Nach Toreschluss - die Wochenendsatire Sensibles Straßensystem

Wuppertal · Warum einfach, wenn es auch kompliziert geht? Dieses bewährte Prinzip saugen Fachkräfte der Wuppertaler Stadtverwaltung offenbar schon mit der Beamten-Muttermilch auf. Neuestes Beispiel gefällig?

Eigentlich sollte an dieser Stelle nur eine Abbiegemöglichkeit durch die Poller in die Platzhoffstraße aufgemalt werden ...

Foto: Wuppertaler Rundschau/sts

Es begab sich im Jahr 2022, dass zwei Bürgeranträge im Ressort Straßen und Verkehr eingingen, in denen die Einrichtung einer vernünftigen Abbiegemöglichkeit für Radfahrer von der Briller Straße in die Platzhoffstraße gefordert wurde.

Das ist längst überfällig, denn als aktiver Radfahrer kenne ich das Problem bestens. Wer den Versuch unternimmt, vom Robert-Daum-Platz aus Richtung Nordbahntrasse zu radeln, braucht erstens viel Mut und zweitens schnelle Beine oder eine starke Batterie, weil es nur eine Chance gibt, dieses Unternehmen in der Fahrradstadt Wuppertal lebend zu überstehen: Man muss die Rotphase für Autofahrer an der Fußgängerampel Ecke Nützenberger Straße nutzen, um dann im Stil von Erik Zabel die 140 Meter berghoch auf der viel zu engen Briller bis zur halblinks abzweigenden Platzhoffstraße zu sprinten. In die kann man dann verbotswidrig abbiegen, ehe von hinten die nächste Fahrzeugwalze die Hauptstraße hoch rollt, um Jagd auf Radfahrer zu machen.

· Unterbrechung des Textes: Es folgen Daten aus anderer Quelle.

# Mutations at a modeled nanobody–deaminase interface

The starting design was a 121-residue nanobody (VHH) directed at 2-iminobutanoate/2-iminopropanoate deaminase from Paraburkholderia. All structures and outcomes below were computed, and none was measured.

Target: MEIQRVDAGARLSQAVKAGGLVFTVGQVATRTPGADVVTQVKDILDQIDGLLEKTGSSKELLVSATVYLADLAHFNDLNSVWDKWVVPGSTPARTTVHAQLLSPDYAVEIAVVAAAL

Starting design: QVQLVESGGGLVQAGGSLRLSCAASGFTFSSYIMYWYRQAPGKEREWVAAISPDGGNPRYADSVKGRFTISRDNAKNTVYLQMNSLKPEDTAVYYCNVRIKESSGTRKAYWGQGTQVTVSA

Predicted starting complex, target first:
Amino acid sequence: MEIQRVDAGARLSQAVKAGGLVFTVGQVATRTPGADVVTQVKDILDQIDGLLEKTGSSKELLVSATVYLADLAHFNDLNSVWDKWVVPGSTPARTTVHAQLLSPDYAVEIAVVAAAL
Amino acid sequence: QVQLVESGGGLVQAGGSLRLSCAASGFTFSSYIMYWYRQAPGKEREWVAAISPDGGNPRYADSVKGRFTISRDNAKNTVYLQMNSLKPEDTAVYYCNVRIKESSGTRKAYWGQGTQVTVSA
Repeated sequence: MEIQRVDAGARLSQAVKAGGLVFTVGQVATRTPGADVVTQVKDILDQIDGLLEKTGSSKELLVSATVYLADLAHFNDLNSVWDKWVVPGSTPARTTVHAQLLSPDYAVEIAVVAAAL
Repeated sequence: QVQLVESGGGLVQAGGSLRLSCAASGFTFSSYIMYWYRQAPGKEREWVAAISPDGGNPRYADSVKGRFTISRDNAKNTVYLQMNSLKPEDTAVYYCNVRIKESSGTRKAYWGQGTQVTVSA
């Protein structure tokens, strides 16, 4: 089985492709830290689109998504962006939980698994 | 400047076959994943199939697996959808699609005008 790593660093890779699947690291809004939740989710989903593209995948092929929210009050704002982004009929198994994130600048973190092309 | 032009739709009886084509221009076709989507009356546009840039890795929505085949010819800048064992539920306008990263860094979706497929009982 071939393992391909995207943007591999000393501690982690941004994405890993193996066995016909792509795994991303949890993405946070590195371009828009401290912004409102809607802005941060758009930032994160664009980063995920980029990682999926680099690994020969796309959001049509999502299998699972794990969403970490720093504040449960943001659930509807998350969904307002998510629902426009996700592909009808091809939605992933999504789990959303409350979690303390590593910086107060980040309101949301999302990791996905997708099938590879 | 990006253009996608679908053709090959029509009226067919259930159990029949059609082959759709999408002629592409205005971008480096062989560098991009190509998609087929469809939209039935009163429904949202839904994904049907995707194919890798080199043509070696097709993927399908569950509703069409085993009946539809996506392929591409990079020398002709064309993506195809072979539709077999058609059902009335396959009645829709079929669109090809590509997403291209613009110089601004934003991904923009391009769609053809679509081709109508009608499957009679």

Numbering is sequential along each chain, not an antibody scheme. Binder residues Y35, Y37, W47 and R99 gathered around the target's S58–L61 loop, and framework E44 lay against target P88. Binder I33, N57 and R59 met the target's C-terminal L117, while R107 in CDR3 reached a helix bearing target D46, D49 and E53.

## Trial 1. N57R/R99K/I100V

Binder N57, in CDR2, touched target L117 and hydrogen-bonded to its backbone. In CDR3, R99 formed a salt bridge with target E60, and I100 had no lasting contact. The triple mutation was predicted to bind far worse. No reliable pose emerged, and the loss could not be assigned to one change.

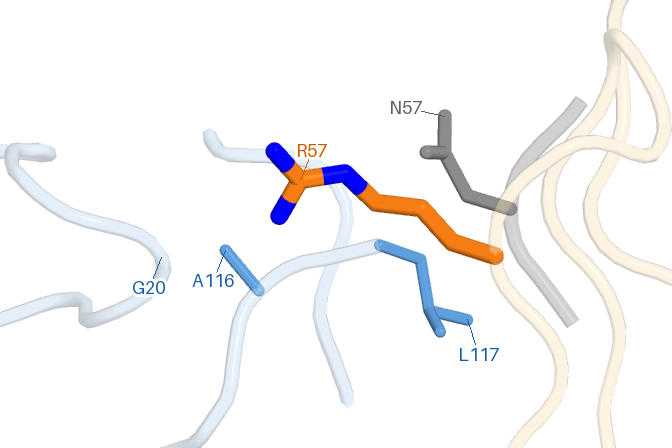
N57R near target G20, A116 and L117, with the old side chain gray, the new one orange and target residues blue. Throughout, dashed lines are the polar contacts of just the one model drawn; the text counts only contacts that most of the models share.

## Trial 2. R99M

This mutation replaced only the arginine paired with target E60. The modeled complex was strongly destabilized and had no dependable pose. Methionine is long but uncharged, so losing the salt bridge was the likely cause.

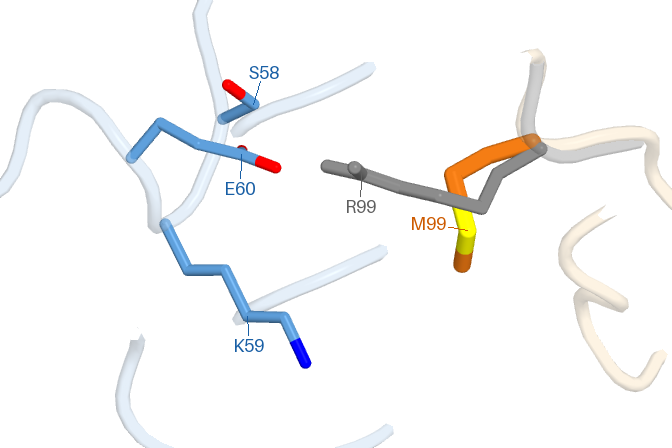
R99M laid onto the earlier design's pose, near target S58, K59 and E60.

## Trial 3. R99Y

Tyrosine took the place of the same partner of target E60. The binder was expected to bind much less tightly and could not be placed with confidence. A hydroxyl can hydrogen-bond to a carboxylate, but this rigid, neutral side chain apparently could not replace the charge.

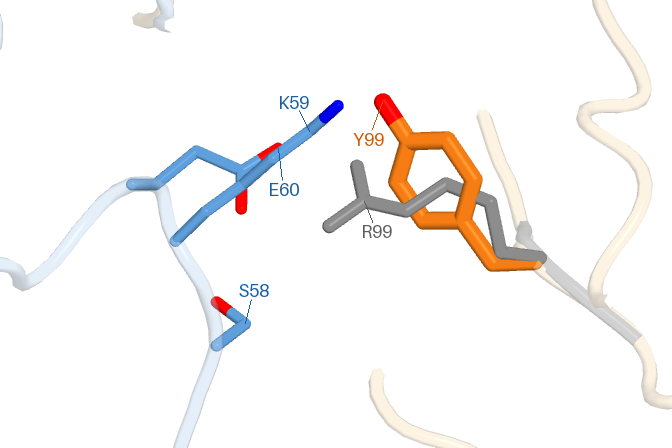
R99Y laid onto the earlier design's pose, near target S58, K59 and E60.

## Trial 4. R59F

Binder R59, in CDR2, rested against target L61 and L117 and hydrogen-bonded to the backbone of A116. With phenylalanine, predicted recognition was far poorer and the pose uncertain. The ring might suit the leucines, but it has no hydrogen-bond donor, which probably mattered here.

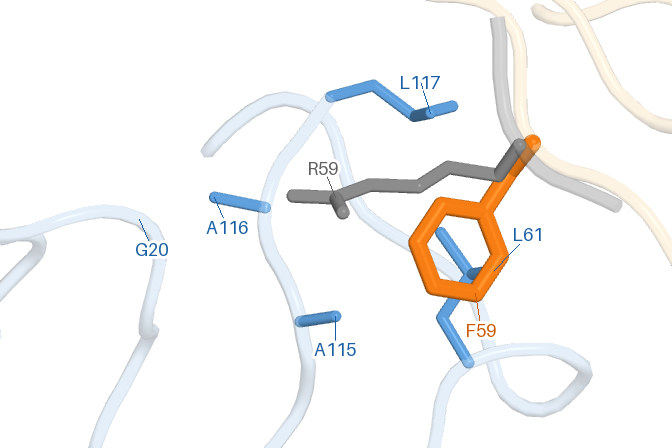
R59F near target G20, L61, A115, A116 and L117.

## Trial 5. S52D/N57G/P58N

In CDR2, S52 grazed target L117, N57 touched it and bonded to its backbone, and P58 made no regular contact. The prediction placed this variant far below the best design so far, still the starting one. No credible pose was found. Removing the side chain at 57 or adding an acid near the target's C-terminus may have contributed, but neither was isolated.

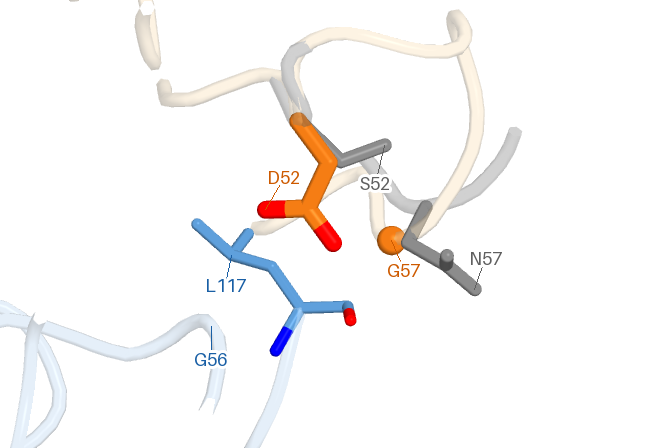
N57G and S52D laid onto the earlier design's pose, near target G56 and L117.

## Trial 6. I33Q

Kann man allerdings nicht abbiegen, weil von oben Autos kommen, ist das nicht schlimm, weil es in der Straßenmitte einen aufgemalten Sperrbereich gibt, auf dem Radfahrer gut warten können. Und genau dieser Sperrbereich soll laut der Bürgeranträge jetzt als richtiger Abbiegebereich für Radfahrer markiert werden.

Ein Vorschlag, der so vernünftig war, dass alle Politiker ihn gut fanden und sie sogar noch dazu motivierte, ein paar Meter weiter unten eine ähnlich sinnvolle Querungshilfe für Fußgänger einzurichten, die hier gerne mit diversen Blagen an der Hand auf die andere Seite zur dort ansässigen Kita gehen müssen.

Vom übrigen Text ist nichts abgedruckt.